### Problem description
Retrieve every line from the records in which the word "nanobody" occurs.

### Excerpted data
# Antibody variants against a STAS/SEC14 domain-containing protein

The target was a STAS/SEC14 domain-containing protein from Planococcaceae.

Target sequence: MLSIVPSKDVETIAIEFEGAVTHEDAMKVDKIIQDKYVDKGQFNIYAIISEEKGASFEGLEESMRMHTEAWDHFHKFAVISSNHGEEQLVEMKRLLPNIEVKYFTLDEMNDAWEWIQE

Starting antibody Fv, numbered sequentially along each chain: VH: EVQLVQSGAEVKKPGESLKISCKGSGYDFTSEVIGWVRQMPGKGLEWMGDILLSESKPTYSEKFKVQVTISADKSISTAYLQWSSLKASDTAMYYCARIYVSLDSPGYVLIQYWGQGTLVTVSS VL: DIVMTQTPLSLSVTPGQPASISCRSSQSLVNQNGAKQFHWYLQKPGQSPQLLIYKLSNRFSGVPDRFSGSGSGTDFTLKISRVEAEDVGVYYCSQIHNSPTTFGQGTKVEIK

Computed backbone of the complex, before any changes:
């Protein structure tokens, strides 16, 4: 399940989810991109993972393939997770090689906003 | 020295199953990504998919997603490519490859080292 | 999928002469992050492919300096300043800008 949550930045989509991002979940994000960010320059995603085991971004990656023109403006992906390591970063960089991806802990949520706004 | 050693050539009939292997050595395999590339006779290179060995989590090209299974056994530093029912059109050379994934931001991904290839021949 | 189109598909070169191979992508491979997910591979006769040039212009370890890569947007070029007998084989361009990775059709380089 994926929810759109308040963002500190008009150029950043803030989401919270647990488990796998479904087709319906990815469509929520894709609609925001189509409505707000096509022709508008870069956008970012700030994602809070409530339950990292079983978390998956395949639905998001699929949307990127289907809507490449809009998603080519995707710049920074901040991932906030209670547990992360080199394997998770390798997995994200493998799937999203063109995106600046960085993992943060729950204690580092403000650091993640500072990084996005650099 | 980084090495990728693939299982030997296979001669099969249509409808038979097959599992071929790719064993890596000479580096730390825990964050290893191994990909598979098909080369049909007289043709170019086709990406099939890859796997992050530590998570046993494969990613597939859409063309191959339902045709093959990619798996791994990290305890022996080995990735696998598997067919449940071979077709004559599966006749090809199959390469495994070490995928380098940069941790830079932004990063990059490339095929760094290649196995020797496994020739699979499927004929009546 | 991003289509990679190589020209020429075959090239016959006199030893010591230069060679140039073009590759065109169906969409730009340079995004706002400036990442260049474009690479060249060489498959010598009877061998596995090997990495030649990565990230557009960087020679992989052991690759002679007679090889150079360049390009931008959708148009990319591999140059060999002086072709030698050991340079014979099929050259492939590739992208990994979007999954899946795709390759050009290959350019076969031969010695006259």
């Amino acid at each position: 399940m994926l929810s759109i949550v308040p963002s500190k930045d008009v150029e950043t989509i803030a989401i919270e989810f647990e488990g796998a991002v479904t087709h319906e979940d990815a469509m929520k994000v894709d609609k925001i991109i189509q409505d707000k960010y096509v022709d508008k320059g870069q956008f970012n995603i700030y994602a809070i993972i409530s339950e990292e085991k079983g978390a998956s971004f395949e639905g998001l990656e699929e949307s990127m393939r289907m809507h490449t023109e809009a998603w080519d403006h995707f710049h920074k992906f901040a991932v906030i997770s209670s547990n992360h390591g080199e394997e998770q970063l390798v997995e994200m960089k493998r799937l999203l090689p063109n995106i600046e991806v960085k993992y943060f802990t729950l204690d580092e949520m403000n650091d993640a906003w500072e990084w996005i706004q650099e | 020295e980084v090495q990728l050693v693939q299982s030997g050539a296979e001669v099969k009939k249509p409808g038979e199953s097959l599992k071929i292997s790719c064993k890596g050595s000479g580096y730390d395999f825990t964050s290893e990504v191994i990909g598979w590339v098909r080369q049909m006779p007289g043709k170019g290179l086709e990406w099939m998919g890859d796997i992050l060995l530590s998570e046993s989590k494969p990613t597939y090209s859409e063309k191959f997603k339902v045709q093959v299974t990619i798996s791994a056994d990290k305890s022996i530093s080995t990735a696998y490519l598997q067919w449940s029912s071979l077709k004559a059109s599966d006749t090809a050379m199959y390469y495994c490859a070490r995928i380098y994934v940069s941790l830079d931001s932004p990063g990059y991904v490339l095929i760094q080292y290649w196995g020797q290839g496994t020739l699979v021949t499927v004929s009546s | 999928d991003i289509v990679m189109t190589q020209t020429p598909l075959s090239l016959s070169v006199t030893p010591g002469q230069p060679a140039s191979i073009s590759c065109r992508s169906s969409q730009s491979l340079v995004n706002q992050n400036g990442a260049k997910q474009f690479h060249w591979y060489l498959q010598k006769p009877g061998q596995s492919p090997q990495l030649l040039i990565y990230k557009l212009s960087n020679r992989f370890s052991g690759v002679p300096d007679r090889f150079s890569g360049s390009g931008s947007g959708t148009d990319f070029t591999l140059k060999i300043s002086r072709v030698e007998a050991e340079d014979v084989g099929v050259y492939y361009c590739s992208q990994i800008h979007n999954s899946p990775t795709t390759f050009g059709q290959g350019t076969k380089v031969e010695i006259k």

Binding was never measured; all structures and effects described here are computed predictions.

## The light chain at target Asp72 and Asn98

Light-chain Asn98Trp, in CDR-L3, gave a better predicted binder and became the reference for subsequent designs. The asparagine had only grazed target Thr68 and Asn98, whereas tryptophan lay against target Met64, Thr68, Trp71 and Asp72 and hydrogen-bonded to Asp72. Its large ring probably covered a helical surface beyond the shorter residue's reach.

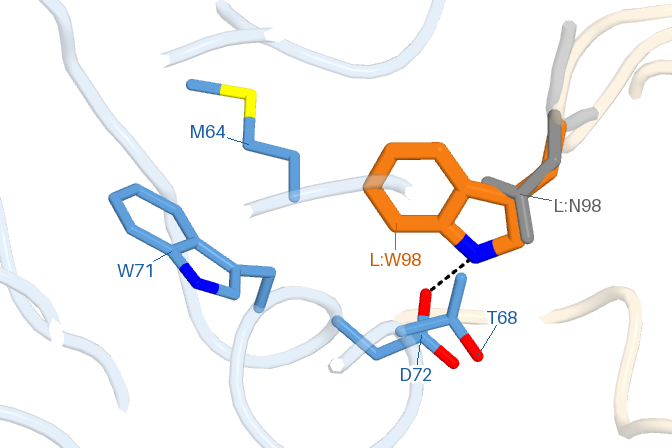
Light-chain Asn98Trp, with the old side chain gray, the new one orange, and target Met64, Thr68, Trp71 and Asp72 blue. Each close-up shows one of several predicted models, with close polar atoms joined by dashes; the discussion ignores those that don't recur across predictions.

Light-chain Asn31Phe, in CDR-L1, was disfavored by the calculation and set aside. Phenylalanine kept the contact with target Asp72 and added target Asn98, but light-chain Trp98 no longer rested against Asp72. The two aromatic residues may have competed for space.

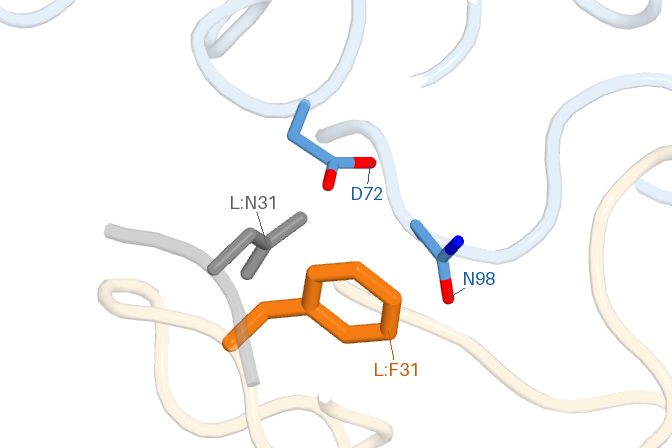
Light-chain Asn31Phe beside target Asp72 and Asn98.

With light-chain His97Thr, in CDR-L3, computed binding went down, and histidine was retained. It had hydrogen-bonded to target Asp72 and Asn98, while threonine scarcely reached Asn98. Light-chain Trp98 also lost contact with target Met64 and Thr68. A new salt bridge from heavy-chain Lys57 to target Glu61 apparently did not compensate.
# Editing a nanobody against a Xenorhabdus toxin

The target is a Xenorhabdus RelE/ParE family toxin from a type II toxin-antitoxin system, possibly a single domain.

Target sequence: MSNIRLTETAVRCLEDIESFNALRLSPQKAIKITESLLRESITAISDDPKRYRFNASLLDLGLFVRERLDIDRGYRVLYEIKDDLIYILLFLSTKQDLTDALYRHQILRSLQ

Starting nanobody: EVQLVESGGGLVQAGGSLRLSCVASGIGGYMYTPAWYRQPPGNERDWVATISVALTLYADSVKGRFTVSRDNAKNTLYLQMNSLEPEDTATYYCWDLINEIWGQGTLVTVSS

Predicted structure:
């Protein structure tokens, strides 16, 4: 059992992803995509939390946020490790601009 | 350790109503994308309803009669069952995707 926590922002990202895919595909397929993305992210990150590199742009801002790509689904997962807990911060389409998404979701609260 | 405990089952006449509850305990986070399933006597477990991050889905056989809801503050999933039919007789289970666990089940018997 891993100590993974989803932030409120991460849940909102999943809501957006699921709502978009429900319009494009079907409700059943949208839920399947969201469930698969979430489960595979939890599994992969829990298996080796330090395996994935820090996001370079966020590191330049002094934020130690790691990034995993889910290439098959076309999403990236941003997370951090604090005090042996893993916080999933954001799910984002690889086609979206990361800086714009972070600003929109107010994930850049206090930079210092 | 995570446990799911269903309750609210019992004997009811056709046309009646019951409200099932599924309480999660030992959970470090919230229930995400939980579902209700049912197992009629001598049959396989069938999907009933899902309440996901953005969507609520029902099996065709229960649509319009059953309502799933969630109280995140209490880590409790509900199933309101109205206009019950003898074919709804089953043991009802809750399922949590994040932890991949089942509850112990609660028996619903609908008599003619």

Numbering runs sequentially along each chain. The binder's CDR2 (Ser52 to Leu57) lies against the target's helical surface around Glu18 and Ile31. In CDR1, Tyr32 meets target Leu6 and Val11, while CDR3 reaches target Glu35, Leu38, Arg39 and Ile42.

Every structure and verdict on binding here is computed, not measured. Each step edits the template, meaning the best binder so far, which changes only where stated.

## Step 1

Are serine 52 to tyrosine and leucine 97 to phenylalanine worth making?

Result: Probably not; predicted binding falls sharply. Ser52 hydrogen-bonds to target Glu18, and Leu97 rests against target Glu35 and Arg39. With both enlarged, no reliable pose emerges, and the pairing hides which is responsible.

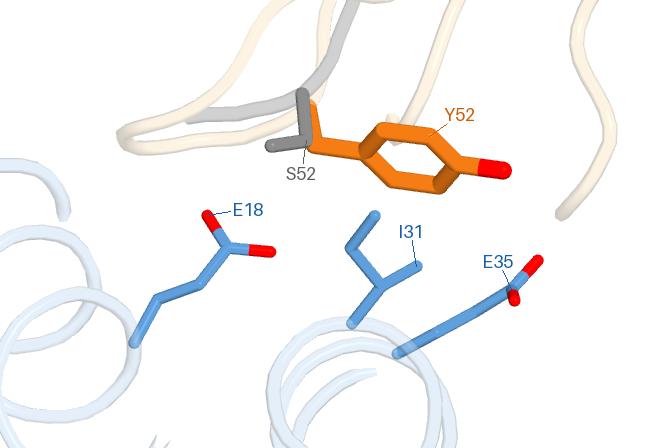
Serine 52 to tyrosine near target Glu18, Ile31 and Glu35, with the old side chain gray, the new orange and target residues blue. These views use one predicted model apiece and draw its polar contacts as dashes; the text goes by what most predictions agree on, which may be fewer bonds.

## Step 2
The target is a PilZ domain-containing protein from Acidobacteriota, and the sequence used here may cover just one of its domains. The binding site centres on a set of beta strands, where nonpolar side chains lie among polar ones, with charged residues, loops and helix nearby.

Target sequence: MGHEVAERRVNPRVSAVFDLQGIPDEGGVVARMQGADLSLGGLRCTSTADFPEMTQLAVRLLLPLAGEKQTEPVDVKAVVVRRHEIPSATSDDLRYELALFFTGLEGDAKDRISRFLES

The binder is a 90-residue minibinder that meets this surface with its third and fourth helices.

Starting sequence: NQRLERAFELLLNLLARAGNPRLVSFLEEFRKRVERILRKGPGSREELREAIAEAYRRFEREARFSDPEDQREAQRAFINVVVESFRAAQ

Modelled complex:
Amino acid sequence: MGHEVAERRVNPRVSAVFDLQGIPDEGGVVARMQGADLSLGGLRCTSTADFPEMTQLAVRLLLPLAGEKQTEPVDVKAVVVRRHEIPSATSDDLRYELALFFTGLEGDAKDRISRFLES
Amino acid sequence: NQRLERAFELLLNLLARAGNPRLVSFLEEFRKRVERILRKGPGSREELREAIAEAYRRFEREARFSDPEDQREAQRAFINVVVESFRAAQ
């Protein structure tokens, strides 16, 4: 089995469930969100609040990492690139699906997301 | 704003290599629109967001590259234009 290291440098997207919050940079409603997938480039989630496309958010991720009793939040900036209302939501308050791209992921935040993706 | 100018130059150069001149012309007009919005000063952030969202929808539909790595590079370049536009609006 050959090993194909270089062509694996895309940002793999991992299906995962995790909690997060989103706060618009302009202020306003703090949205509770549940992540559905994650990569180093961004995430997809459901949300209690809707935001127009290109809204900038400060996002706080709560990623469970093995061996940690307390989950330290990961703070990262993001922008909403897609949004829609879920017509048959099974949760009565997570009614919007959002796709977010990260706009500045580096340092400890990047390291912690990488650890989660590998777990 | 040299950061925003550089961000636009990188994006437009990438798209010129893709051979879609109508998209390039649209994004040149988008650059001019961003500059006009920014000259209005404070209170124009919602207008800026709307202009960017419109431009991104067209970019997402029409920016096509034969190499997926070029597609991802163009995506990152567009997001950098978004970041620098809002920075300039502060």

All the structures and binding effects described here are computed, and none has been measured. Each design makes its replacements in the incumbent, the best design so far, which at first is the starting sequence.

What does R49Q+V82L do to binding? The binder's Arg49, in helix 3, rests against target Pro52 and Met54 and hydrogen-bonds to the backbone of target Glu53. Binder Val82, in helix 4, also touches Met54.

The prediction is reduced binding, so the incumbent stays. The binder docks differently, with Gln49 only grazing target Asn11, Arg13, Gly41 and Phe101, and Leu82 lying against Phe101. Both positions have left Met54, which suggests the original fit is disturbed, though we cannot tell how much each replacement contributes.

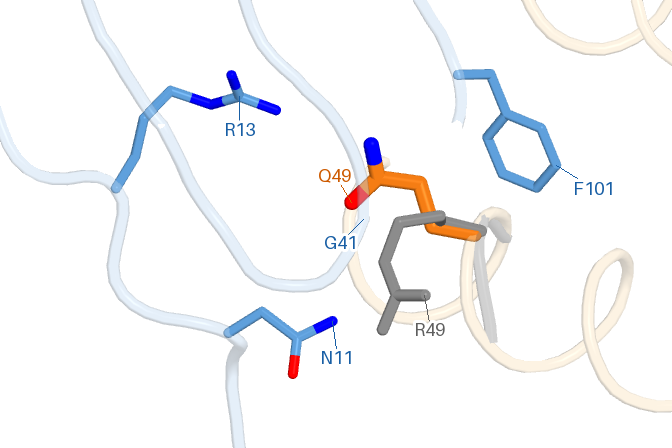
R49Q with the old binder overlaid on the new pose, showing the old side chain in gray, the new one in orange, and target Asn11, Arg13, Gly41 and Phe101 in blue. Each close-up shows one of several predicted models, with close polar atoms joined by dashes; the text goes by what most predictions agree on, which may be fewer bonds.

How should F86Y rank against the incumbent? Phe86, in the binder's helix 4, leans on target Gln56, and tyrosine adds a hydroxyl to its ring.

### Response area
# Editing a nanobody against a Xenorhabdus toxin
Starting nanobody: EVQLVESGGGLVQAGGSLRLSCVASGIGGYMYTPAWYRQPPGNERDWVATISVALTLYADSVKGRFTVSRDNAKNTLYLQMNSLEPEDTATYYCWDLINEIWGQGTLVTVSS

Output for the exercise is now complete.